Convicted Offender Sentenced to Over 30+ Years, Family Speaks Out
Wicomico County, MD - A local family is breathing a little easier this week after a man was sentenced to over 30+ years in prison for serious crimes committed against a child in our community.
To protect the identity of the victim, we are intentionally leaving out case specifics, court location, and other identifying details.
Since we were made aware of this incident, Eastern Shore Undercover has stayed in contact with the victim's family throughout the court process.
Today, they reached out to share the news of the sentencing and their hopes for others who may be going through something similar.
The victim's mother spoke with us following the sentencing. She shared that her family, including her daughter who was the victim in this case, wanted the community to know it's okay to speak up if something has happened to you or someone you love.
Silence can be one of the hardest parts of surviving something like this. Speaking out is what leads to justice finally being served and for a family to start having closure or at least a path in that direction.
Cases like this are never easy to write about. Young victims deserve privacy, and their families deserve support, not speculation.
That's why we don't always share every detail of a case when children are involved. What matters most is that justice was served and the victim and her family can begin to heal.
The mother and daughter chose to share written victim impact statements with Eastern Shore Undercover, which have been redacted to protect the victim's identity. Those statements are below for anyone who wants to read them in full.
Their hope is that sharing their story, even in a limited way, might reach someone else who is struggling in silence. If their experience helps even one other person come forward, it will have been worth it.
If you or someone you know has experienced abuse, you are not alone. Local resources and support services are available, and speaking up is always a brave first step.
We thank this family for trusting us with their story and for their courage in sharing it, even anonymously. Their strength is a reminder that speaking out can lead to real change.
The following is a victim impact statement from the daughter and the mother of this incident.
Daughter's Victim Impact statement: "He was someone that had anger issues, and wouldn't ever remember what he did after drinking. All and all I still thought that my father was someone that I could be around, be loved by, and trust. But I can't. Because of what he did I haven't ever been the same happy little girl I used to be, I've been in and out of short term hospital psychiatric care, I've cut myself till my legs are unrecognizable, and I've lost any motivation that I once had as a child, cleaning myself and my room for example. What he's has done to me make me feel like I cant trust anyone anymore, I feel as if they are judging me, laughing at me, and or going to hurt me, just like him. I used to be a ball of joy, waving hi to anyone I didn't know, getting along with everyone even if they we're someone I just met. But I no longer can live that life as it was torn away from me. Sometimes I ask myself why he did it, then just blame myself, thinking it was my fault that it all happened. I'm far being in school. Due to all the stress, And lack of trust of people, I have to repeat my sophomore year. It gets to a point, where you don't know what to do anything. I thought I had it all figured out but in the end I never did, The trauma has caused me to feel stunted, gross, like crying even if there's no point, I still rock myself back and forth as if that will soothe me, calm me down like he once did, but it only just reminds me how much of a fuck up I feel like. I don't know what to do with my life at this point, I feel so lost. But I'll say this with confidence, thanks to him I found the courage to stand up what I hate the most in this world. People like him."

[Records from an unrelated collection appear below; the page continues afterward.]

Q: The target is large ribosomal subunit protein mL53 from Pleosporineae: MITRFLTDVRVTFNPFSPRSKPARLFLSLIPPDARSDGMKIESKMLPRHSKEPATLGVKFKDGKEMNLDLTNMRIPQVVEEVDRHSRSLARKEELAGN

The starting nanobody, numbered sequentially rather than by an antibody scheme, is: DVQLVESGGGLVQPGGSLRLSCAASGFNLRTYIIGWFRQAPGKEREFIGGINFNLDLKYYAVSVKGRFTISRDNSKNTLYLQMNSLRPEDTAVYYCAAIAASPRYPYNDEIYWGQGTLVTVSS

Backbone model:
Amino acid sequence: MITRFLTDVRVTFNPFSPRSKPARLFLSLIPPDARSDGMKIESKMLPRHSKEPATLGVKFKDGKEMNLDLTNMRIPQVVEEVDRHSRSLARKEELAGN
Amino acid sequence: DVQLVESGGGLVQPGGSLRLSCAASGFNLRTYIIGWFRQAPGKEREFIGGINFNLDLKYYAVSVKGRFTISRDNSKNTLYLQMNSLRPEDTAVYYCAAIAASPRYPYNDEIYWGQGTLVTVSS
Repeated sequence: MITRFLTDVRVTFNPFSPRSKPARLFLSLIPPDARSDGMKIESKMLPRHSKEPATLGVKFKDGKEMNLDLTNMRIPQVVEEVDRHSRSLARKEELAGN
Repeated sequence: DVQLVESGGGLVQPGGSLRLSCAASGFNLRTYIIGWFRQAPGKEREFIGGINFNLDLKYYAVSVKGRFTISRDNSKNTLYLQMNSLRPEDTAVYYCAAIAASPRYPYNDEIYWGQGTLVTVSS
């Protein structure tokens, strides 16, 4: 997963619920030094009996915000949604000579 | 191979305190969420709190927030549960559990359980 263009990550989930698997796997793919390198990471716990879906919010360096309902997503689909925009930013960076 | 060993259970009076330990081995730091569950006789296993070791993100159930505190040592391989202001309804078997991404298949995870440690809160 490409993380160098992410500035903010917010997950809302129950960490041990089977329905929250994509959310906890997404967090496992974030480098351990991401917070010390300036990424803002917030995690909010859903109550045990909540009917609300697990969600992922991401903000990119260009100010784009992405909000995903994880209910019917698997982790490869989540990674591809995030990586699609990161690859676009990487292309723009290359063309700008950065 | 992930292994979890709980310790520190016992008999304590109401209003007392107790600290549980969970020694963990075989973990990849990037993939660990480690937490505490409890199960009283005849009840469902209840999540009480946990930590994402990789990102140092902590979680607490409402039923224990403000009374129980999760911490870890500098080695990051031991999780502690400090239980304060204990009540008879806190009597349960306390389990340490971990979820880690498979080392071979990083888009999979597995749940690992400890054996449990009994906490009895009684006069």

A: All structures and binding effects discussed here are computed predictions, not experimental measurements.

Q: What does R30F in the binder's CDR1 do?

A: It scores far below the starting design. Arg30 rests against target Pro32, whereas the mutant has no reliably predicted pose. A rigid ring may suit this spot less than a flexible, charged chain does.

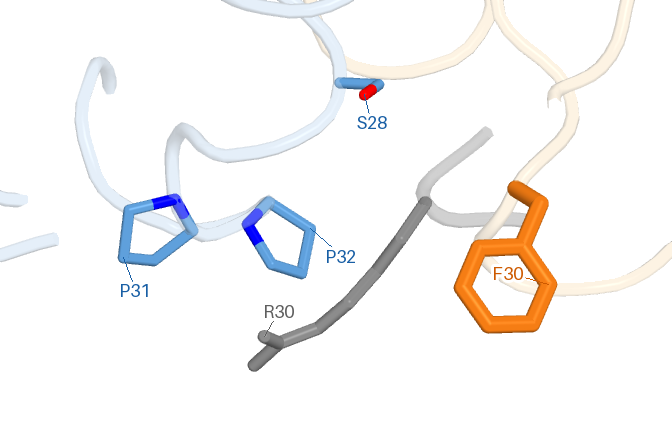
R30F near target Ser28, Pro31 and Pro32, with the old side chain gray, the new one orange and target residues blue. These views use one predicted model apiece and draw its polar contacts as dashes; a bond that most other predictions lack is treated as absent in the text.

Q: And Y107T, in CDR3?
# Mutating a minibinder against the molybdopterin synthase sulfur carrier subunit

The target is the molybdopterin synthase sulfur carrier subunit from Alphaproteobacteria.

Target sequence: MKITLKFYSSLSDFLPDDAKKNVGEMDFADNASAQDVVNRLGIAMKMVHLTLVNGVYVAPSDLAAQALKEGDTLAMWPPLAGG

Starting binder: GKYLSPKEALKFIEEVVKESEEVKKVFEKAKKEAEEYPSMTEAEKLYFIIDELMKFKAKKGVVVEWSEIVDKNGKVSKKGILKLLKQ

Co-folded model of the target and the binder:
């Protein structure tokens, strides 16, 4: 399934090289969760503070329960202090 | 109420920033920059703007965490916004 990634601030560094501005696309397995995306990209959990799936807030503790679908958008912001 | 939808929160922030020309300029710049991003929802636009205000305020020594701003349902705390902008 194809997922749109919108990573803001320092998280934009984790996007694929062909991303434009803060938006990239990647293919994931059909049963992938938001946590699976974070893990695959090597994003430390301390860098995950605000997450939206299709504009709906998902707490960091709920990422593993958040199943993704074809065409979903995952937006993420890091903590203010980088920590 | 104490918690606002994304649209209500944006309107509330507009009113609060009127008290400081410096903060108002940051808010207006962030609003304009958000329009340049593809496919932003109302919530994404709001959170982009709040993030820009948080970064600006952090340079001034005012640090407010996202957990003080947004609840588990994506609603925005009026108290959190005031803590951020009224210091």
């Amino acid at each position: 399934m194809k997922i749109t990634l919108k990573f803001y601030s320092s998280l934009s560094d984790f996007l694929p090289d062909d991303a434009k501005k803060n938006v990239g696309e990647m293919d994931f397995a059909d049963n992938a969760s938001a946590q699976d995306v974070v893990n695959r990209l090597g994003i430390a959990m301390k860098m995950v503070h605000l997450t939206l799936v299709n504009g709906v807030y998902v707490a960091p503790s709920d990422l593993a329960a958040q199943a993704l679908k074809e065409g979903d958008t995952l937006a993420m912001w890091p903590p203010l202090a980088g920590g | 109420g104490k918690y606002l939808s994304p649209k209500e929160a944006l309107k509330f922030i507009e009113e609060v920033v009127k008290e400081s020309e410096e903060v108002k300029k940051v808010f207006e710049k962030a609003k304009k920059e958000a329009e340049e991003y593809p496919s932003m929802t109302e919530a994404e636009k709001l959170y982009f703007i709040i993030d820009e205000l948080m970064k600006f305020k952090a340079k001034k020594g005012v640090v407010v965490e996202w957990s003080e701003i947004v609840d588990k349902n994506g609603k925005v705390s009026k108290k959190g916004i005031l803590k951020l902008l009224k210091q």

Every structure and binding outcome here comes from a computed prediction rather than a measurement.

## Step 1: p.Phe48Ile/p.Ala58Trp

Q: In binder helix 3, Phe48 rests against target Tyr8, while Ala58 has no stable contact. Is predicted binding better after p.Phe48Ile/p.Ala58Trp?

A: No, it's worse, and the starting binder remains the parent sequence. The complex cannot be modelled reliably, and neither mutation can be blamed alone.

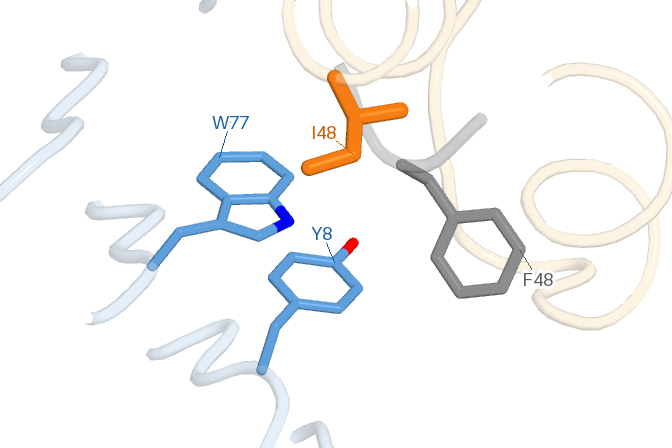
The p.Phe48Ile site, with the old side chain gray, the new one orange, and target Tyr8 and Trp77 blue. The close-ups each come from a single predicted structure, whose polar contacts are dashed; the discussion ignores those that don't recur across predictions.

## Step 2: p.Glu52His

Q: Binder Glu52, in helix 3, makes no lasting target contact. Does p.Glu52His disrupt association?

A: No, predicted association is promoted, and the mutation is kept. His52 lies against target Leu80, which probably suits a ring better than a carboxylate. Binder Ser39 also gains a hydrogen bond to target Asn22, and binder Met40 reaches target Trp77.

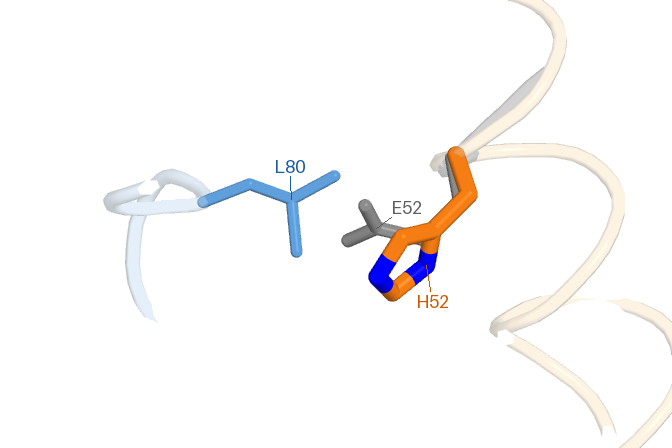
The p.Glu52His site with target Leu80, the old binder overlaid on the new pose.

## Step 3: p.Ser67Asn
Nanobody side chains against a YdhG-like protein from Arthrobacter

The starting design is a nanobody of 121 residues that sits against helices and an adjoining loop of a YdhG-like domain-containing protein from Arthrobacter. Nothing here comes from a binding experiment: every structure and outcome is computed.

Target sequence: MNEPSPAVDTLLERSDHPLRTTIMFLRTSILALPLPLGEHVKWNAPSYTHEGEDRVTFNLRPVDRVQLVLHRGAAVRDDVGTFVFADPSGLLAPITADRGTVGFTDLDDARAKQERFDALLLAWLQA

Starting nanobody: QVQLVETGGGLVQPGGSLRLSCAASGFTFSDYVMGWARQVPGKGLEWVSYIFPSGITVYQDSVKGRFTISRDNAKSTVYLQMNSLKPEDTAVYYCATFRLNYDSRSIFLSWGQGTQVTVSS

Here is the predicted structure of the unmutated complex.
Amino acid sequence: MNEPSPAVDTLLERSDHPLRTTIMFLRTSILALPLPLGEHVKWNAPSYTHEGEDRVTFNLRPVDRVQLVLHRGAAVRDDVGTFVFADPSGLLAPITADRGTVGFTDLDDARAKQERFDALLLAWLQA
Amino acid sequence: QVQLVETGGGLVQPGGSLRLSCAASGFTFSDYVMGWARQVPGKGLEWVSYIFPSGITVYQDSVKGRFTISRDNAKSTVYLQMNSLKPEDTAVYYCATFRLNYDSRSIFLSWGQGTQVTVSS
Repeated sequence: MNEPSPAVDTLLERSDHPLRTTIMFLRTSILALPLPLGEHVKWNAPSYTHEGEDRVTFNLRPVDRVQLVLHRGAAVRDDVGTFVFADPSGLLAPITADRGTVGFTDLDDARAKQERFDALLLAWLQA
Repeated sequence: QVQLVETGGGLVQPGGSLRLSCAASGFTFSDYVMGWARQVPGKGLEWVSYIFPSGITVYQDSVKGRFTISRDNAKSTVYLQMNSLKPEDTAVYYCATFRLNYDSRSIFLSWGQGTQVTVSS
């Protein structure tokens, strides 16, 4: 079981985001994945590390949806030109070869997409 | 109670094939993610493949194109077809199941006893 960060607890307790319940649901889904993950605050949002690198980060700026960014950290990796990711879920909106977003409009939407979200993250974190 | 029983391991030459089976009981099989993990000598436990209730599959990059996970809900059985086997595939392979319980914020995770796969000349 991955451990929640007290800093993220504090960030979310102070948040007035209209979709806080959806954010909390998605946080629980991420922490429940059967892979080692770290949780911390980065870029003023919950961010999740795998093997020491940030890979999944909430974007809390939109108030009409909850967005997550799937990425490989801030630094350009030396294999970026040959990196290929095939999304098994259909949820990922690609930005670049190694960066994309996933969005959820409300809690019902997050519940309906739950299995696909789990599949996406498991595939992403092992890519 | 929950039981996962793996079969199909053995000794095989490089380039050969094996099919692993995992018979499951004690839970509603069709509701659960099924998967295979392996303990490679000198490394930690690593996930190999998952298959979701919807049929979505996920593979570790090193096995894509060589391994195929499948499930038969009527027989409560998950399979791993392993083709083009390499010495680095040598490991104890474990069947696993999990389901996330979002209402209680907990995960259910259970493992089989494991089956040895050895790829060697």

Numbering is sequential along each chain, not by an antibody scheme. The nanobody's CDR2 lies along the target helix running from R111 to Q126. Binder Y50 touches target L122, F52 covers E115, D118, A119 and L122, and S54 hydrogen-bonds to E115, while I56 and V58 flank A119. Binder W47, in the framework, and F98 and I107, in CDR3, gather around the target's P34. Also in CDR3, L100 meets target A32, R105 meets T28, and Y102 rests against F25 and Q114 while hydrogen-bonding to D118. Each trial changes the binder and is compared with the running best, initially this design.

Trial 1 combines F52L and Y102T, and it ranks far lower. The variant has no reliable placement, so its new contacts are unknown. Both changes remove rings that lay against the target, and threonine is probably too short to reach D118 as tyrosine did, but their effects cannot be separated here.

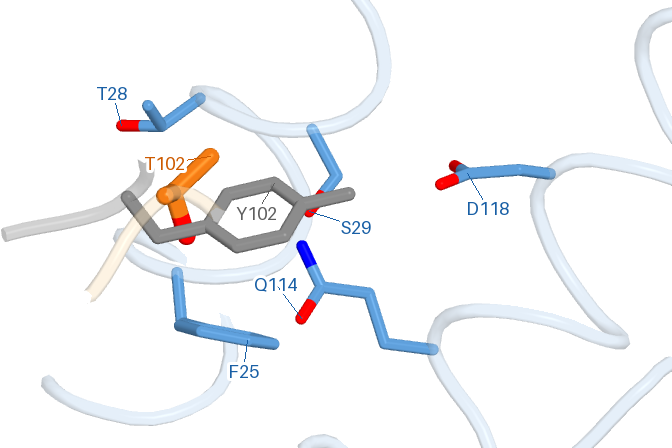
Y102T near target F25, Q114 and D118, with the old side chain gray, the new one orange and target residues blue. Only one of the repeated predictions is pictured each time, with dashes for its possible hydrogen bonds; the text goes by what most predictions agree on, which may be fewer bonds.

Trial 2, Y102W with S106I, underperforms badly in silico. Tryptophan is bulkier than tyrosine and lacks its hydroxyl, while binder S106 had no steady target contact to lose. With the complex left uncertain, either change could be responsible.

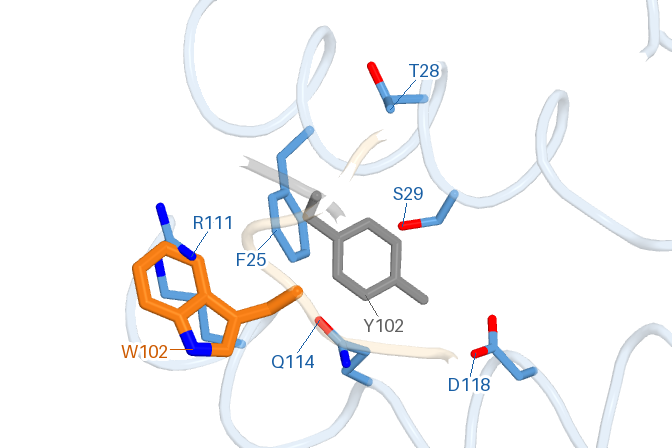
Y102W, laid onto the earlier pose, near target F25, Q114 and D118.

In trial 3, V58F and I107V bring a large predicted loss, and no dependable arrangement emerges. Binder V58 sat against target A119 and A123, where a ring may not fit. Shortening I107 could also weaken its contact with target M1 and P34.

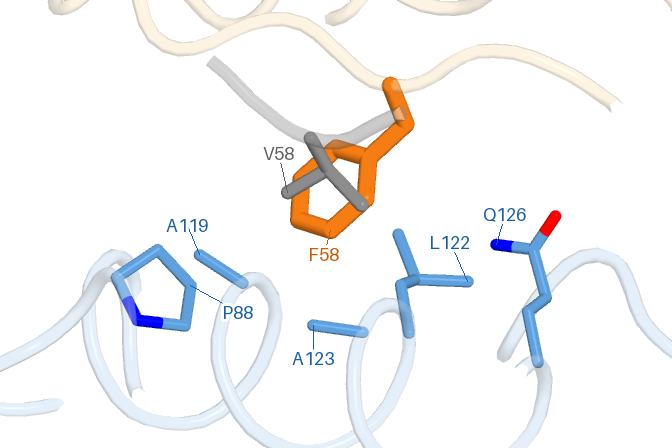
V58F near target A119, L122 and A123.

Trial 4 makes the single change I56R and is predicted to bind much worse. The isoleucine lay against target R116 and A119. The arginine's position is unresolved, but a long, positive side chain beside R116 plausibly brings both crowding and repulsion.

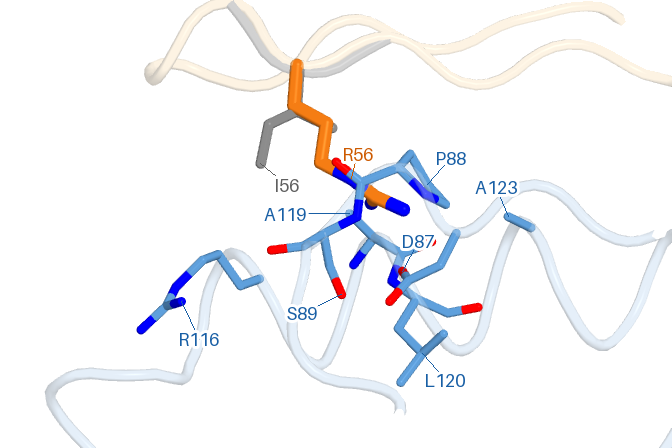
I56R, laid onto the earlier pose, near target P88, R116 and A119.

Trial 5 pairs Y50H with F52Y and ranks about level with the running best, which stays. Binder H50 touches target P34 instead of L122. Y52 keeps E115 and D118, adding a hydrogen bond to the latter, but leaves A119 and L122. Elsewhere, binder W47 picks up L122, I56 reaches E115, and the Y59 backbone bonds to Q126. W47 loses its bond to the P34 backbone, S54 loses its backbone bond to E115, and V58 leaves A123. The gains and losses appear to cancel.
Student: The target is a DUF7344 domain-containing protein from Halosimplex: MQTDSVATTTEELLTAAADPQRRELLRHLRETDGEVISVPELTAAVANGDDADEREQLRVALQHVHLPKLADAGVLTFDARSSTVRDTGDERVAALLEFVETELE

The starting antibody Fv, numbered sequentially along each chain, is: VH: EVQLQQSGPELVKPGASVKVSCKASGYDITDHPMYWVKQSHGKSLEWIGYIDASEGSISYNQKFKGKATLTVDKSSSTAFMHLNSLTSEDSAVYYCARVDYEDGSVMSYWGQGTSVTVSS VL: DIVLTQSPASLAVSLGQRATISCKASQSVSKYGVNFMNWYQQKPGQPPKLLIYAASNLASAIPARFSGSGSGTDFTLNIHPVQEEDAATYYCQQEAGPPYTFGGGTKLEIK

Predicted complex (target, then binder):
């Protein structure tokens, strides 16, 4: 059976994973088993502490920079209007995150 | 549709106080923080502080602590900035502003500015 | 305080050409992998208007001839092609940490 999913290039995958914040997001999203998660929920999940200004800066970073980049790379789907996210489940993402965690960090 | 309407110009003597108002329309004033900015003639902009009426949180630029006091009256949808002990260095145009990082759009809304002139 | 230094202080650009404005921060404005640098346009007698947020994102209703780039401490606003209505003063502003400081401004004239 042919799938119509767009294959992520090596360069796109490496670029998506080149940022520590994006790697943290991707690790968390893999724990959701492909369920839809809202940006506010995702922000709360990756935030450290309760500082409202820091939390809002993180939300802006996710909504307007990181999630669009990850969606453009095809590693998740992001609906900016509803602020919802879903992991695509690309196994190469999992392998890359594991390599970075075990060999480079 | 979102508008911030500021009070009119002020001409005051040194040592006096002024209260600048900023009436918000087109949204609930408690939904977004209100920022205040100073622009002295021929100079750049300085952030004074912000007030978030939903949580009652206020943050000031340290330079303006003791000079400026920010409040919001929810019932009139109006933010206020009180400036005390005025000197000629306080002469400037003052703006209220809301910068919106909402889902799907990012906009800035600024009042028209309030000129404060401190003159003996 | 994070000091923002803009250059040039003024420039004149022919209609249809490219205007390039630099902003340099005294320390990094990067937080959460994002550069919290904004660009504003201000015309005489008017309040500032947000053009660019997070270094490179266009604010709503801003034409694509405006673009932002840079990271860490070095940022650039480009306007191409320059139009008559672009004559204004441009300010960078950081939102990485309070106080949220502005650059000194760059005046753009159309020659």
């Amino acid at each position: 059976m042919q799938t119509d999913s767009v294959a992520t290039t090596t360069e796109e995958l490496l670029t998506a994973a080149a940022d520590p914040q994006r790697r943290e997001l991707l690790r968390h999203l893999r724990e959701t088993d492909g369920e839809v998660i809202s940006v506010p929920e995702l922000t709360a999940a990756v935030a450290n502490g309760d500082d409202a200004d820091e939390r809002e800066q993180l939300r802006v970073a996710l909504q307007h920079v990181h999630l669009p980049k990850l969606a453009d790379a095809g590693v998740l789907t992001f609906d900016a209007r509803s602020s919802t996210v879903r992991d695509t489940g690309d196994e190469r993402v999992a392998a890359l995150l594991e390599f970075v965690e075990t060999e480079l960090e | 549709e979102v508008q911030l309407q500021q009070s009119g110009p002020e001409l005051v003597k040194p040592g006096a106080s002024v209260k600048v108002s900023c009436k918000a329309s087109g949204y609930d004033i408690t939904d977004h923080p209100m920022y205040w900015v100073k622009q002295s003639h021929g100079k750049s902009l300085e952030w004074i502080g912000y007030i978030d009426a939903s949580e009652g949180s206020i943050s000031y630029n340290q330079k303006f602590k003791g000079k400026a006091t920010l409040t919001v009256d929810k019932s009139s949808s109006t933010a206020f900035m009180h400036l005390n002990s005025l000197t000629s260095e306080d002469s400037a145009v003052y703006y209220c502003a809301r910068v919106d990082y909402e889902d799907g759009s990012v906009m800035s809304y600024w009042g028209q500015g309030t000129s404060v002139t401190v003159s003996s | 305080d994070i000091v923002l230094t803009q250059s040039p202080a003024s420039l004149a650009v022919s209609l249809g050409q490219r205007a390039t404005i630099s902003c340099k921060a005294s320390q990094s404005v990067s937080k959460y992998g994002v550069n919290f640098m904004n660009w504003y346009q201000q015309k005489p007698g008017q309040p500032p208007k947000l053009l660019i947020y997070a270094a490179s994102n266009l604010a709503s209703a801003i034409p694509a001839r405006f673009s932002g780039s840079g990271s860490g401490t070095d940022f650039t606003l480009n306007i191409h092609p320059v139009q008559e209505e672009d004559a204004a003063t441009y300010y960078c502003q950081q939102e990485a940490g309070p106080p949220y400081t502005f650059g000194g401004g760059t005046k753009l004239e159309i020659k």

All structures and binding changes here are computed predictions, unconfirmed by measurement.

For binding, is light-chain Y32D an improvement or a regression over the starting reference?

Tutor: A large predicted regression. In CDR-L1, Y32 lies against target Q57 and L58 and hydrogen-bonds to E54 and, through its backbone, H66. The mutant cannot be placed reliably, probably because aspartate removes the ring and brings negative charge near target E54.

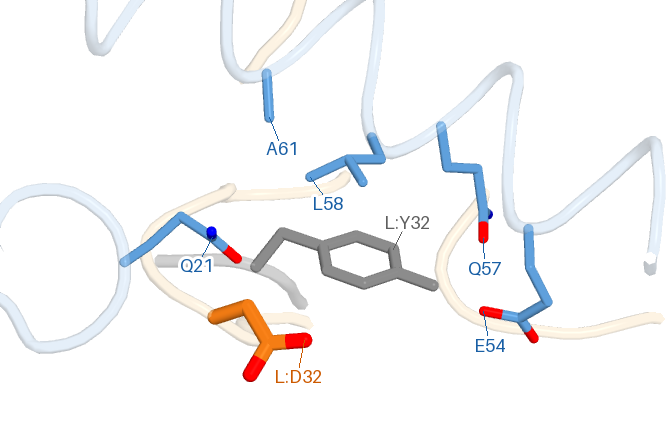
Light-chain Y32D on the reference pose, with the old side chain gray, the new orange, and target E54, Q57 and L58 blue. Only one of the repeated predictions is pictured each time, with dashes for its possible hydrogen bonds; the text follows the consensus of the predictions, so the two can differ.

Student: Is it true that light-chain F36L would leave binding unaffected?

Mother's Victim Impact Statement: "I have known REDACTED for over two decades and I believed he could never sink so low as to do what he did to our daughter. He has caused her LIFELONG TRAUMA! I see every day what she has to deal with. She hates herself, doesn't trust others, and is a deer in a car's headlights when she is around people she doesn't know. My baby was stolen from me, her childhood flung to one side and now she has to try to pick up the pieces and move forward into being a good student and a productive member of society. I'm asking anyone listening to this ..... How would you survive this into adulthood? I pray that my daughter never learns bad coping mechanisms like drug use, alcohol abuse, or promiscuity to either numb the pain or satisfy someone just to be loved. She will know what happened to her for the rest of her life and she will have to survive it."